The unconquerable spirit that former president Nelson Mandela is said to have gleaned from William Henley’s 1875 Invictus, was rooted in the understanding that no matter the darkness of the moment, fearless dignity and a head unbowed arises from the mastery of one’s own fate and the captaining of one’s own soul. Henley’s insight was that it is not in the menacing and bludgeoning of others that horrors done are made right.

The Afrikaner nationalists took their disharmonious tone from ordained minister Stephen du Toit whose Afrikaner Bond embodied the self-identifying nexus between “land”, “language” and “nation” as borne out by his book Die Geskiedenis van ons Land in die Taal van ons Volk (The History of Our Land in the Language of Our People). The Boers were constructing their narrow identity from the ruins of British oppression just as South Africans today are constructing theirs from the ruins of apartheid. Yet, in their construction they wrongly juxtaposed the assumed inhumanity of others as distinct from their own humanity.

Our nation needs a leader now who can carry forward the task of explaining who we are as a multiracial people in the absence of a group that serves the cynical purpose of outcasts. This must be done not by polarising the branches of our national family tree on the basis of land and language but by dealing fairly with the contested issues that embody the real legacies of oppression.

We need a leader for the nation not a leader for a portion thereof.

Polity of hope
Derived from the French notion of politie, with its roots in the Greek politeia meaning citizenship or government, and polis meaning city, today we talk of polity as the form or process of organising society’s affairs and we look largely to the state to do so on our behalf.

Much is said in South Africa about issues of state capacity, government’s ability to deliver social goods and the responsibility of the private sector in addressing South Africa’s ills. But whichever way one arrives at a prognosis for South Africa, the fact remains that we have decades of toil ahead before we reach any kind of palatable socioeconomic apex where citizens will be content.

This means that we need hope. Not the fluffy and vague type that drowns out pressing realities in favour of an upbeat disposition, also known as denial. South Africa needs a president that is able to present a credible and inspiring view of the future around which South Africans can rally. Business confidence depends on it, the encumbrance of public service necessitates it and the citizens need it in order to inform the requisite patience we will need from them.
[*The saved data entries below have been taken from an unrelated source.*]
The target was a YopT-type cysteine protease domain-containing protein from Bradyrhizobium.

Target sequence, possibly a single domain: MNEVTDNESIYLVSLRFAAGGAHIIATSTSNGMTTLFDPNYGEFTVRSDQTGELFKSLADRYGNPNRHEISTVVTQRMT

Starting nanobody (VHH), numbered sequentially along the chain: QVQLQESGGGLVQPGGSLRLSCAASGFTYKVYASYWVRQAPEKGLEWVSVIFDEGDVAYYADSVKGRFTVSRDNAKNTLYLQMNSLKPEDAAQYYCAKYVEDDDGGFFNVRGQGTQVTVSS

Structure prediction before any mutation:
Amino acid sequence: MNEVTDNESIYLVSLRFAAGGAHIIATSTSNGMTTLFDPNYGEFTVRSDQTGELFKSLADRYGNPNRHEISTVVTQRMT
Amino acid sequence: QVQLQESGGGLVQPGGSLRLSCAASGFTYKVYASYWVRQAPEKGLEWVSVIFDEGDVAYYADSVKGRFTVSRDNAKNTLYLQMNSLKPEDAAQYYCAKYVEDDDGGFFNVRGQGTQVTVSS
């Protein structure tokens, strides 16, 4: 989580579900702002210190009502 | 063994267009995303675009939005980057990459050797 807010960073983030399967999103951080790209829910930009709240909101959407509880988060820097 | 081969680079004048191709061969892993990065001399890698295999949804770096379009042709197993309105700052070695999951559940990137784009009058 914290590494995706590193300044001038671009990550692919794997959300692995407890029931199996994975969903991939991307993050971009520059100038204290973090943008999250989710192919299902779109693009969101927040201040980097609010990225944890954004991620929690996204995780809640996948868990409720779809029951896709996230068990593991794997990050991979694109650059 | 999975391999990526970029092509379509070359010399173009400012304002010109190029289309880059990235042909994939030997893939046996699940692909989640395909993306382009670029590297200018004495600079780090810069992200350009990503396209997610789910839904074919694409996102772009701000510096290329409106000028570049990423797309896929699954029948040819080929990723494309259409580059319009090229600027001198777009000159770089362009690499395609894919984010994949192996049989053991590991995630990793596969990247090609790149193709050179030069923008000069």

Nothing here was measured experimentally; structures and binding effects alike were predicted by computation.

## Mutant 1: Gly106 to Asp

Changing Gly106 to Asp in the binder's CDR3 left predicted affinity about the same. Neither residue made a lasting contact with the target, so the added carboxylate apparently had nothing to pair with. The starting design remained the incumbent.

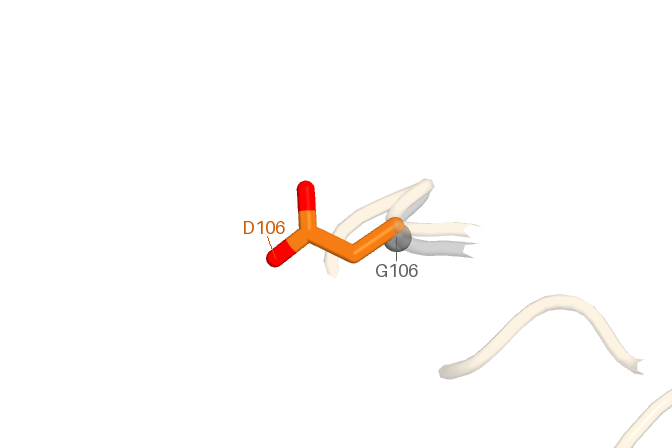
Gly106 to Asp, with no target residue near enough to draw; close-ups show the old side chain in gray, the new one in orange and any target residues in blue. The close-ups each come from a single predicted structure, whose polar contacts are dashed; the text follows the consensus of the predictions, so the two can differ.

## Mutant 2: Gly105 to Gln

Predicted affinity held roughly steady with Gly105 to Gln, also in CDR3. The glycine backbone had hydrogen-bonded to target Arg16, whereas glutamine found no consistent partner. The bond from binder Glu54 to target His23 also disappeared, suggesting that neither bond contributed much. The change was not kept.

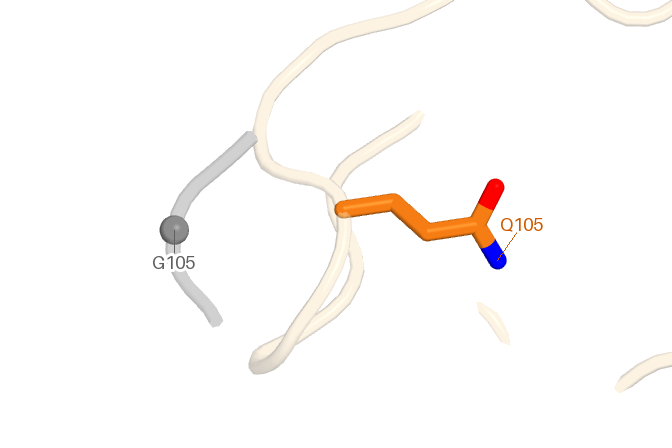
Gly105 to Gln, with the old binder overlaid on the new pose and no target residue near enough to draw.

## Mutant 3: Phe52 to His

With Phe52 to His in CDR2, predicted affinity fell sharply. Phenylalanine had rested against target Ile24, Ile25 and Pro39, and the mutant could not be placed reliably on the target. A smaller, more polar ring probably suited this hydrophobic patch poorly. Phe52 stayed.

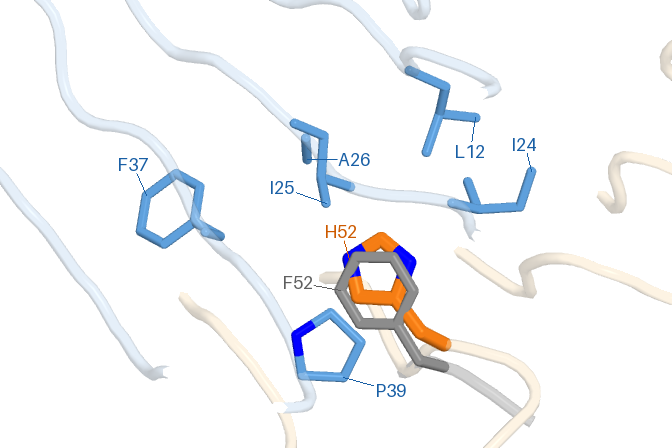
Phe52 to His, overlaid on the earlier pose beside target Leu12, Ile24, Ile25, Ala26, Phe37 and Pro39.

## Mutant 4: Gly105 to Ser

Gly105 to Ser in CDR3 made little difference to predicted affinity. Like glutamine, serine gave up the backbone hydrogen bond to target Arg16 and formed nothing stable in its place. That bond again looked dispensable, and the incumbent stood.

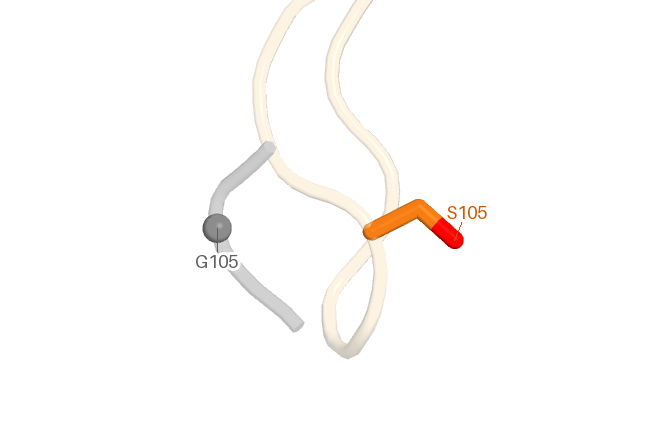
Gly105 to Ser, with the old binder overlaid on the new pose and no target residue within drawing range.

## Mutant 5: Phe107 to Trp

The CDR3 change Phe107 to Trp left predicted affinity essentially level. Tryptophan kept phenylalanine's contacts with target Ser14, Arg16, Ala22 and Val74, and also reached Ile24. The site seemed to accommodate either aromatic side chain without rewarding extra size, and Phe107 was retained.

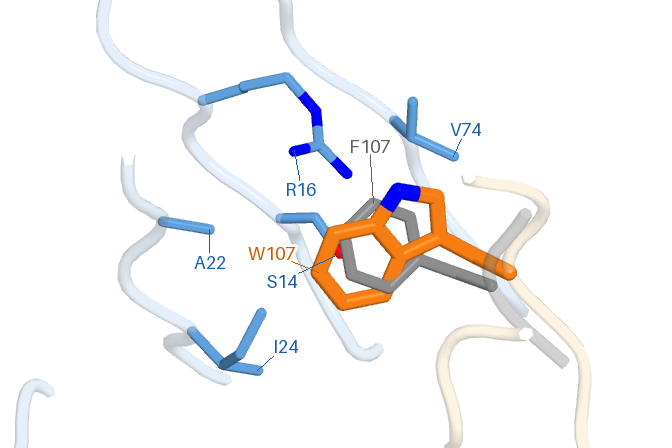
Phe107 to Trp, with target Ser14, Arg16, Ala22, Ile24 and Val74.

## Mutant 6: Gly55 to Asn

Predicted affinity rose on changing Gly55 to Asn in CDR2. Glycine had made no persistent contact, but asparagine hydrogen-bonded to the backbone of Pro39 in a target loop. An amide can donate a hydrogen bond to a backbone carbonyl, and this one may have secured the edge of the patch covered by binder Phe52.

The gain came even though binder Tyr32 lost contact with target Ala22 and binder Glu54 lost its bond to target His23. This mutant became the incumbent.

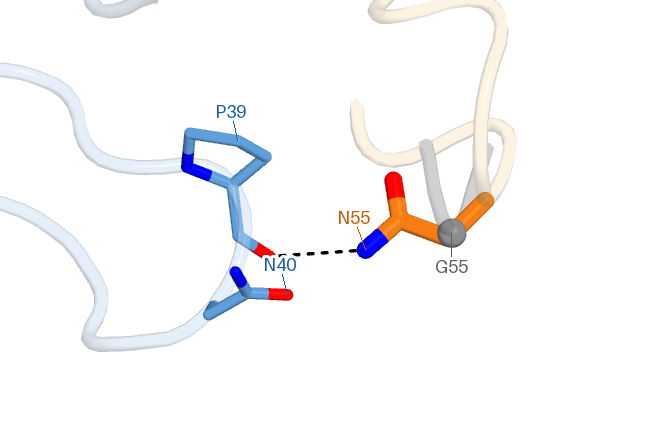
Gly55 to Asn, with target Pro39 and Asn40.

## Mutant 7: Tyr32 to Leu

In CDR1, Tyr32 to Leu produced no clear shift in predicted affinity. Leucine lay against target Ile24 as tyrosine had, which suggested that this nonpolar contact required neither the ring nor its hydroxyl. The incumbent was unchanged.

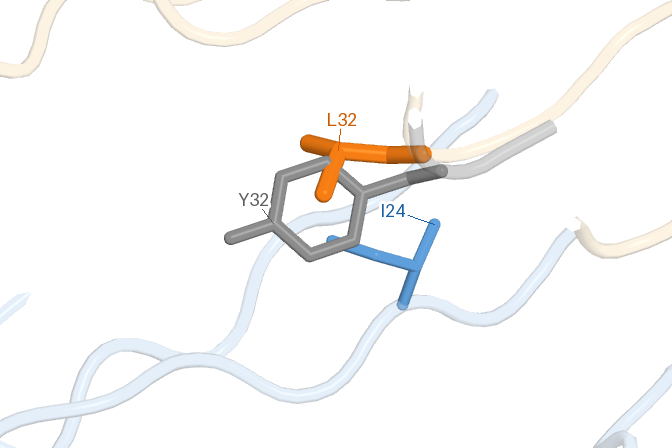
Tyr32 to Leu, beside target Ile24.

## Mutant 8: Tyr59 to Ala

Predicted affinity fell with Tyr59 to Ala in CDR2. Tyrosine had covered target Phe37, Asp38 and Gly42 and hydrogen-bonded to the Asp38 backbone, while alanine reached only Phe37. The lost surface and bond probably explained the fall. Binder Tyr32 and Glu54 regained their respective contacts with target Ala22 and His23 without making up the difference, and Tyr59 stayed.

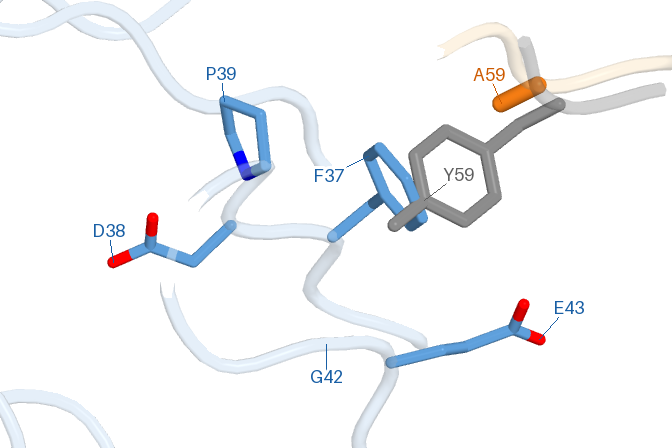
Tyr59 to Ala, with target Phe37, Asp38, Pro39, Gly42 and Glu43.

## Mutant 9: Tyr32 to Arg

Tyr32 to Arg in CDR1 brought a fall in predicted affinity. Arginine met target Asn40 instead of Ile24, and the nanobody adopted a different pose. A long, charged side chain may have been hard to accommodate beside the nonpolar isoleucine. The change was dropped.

President Zuma could have been that leader. He could have dealt with land reform and delivered on the promise to phakisa (accelerate) the economy and create jobs. He could have made a break from his own blotted past and used the power of the presidency to serve the people.

He did not.

We want a leader who will.

Author

  • Marius Oosthuizen is a faculty member and researcher at the Gordon Institute of Business Science. He teaches leadership, strategy and ethics, and heads up the Future of Business in SA Project. He is passionate about ethical and strategic leadership and writes about political-economy and current affairs. Marius completed the Oxford Scenarios Programme at Saïd Business School, University of Oxford, UK. He holds a masters in strategic foresight from Regent University, Virginia Beach, US an honours bachelor in systematic theology from the University of South Africa and is pursuing a masters in applied social and political ethics. His expertise is in the field of stakeholder dialogue, scenario planning, strategic foresight and systems thinking. He is a member of the advisory council of the Association of Professional Futurists and recent participant in the London-based School of International Futures’ Scenario Retreat on European Union Foreign Policy.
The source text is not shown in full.